» **Requirement**: Produce word for word the lines of the data below running from the one that has "What happens with" to the one that has "Fitting a helical", inclusive, and no others.

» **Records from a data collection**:
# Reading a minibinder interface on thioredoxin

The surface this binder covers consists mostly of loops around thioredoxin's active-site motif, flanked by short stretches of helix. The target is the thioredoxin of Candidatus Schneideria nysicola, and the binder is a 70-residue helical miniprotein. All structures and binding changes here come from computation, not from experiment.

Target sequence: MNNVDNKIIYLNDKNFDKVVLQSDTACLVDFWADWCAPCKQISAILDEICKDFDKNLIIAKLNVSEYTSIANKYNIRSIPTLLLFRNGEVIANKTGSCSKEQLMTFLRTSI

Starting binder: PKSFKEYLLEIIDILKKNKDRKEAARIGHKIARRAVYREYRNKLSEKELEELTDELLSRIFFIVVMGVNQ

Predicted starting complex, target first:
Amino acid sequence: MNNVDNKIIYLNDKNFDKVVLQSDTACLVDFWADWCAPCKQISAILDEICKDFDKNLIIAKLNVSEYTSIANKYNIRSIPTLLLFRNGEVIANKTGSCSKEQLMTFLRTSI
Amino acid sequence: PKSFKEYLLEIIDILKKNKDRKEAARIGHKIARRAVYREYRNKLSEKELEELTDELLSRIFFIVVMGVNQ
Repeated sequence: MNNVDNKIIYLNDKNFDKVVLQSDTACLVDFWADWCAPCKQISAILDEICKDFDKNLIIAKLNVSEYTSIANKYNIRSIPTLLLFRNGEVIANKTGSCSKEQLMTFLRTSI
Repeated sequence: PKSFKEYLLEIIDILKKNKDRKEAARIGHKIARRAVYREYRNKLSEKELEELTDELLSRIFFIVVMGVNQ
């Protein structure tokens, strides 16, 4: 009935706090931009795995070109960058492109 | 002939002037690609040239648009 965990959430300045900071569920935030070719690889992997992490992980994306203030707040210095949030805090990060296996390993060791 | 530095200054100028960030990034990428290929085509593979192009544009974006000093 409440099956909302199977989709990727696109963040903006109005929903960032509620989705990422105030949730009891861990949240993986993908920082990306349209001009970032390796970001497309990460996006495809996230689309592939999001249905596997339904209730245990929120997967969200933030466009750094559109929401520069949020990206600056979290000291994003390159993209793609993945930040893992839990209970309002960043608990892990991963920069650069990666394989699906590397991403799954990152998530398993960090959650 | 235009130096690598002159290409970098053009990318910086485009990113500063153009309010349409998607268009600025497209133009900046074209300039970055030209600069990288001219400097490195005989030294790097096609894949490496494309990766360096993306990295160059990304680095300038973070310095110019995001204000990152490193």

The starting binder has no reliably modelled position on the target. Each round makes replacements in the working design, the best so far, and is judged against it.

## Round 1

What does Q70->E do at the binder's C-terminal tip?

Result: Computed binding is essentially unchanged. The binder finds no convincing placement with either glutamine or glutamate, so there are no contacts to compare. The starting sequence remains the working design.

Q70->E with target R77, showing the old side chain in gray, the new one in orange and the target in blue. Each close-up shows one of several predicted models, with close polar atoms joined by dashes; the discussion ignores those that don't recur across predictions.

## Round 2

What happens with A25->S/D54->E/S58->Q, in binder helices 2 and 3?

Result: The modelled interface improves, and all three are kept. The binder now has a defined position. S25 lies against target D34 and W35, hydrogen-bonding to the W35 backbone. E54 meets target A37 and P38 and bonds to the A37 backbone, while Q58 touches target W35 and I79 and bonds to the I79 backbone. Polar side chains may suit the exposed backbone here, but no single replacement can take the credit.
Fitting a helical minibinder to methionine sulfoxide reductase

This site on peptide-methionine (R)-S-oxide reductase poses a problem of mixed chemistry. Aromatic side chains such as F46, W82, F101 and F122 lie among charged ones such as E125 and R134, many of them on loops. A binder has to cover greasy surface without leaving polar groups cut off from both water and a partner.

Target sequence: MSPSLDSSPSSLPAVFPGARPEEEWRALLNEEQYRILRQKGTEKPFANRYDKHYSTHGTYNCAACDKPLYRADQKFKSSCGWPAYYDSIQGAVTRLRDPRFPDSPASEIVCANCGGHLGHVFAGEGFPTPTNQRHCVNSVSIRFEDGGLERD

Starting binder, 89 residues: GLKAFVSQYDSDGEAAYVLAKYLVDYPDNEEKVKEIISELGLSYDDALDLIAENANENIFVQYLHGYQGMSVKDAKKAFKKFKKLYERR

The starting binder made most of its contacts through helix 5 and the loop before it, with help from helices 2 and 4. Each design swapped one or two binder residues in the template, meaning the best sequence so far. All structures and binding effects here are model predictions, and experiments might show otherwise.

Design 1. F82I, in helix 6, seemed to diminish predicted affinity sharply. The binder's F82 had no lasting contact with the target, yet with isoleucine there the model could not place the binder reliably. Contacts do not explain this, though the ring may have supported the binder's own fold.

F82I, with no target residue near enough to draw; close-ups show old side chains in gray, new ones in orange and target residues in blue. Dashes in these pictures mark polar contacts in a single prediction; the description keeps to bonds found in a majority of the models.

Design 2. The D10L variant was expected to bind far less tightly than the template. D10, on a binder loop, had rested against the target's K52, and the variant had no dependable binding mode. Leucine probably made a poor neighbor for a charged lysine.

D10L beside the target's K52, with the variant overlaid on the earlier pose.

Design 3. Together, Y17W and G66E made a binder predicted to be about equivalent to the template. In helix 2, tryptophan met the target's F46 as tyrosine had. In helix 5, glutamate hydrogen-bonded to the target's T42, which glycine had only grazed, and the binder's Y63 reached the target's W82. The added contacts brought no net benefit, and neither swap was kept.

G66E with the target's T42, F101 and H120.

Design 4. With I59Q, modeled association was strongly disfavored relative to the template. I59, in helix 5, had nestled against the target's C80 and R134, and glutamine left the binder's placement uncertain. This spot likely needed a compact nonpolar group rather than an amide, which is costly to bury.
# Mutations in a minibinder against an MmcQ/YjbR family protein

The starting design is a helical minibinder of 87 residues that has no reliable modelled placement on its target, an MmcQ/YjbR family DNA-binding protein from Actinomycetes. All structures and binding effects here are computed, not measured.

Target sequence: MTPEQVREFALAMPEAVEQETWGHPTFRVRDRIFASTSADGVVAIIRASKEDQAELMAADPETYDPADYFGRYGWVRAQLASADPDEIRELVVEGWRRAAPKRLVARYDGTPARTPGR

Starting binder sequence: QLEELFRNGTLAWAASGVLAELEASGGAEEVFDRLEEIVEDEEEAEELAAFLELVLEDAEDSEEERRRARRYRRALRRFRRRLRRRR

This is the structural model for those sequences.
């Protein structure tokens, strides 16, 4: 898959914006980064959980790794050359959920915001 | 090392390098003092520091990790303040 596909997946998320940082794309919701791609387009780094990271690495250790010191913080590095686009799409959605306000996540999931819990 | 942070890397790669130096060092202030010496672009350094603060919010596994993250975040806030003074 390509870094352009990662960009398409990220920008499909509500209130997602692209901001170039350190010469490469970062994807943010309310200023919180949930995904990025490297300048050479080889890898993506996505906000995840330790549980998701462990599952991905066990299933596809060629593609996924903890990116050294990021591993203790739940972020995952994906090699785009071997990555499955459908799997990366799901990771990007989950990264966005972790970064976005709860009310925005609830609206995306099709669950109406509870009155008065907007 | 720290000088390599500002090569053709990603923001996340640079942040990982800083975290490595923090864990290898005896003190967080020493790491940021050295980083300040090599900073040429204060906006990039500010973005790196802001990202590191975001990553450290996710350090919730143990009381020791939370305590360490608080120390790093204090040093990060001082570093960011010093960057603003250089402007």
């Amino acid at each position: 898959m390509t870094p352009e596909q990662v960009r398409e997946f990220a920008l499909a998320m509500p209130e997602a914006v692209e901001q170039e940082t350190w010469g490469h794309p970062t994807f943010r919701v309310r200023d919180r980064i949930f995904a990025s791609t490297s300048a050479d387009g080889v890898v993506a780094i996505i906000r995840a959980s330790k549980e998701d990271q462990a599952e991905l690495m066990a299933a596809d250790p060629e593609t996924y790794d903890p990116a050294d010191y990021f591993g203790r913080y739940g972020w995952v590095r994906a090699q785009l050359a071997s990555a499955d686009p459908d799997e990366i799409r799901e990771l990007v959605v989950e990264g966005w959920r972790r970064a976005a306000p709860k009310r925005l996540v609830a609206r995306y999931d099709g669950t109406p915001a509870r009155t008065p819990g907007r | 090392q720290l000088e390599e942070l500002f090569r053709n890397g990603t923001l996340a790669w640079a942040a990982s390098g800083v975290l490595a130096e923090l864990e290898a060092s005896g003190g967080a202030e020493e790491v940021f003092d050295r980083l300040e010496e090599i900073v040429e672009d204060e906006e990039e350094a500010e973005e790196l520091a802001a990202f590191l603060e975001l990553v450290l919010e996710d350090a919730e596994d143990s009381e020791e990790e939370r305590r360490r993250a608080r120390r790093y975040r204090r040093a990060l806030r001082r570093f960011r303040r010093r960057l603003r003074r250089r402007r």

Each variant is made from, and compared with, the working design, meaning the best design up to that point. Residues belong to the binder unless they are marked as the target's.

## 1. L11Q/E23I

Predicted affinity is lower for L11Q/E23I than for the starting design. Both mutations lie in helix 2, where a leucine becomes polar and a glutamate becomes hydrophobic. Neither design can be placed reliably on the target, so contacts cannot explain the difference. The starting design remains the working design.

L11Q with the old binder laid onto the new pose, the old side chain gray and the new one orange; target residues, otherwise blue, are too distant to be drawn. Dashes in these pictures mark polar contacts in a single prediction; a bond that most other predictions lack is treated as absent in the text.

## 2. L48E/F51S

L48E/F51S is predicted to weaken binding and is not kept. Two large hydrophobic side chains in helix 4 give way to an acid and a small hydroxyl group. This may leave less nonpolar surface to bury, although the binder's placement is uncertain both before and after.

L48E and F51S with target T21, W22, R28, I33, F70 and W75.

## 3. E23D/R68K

» **Exercise output**:
What happens with A25->S/D54->E/S58->Q, in binder helices 2 and 3?

Result: The modelled interface improves, and all three are kept. The binder now has a defined position. S25 lies against target D34 and W35, hydrogen-bonding to the W35 backbone. E54 meets target A37 and P38 and bonds to the A37 backbone, while Q58 touches target W35 and I79 and bonds to the I79 backbone. Polar side chains may suit the exposed backbone here, but no single replacement can take the credit.
Fitting a helical minibinder to methionine sulfoxide reductase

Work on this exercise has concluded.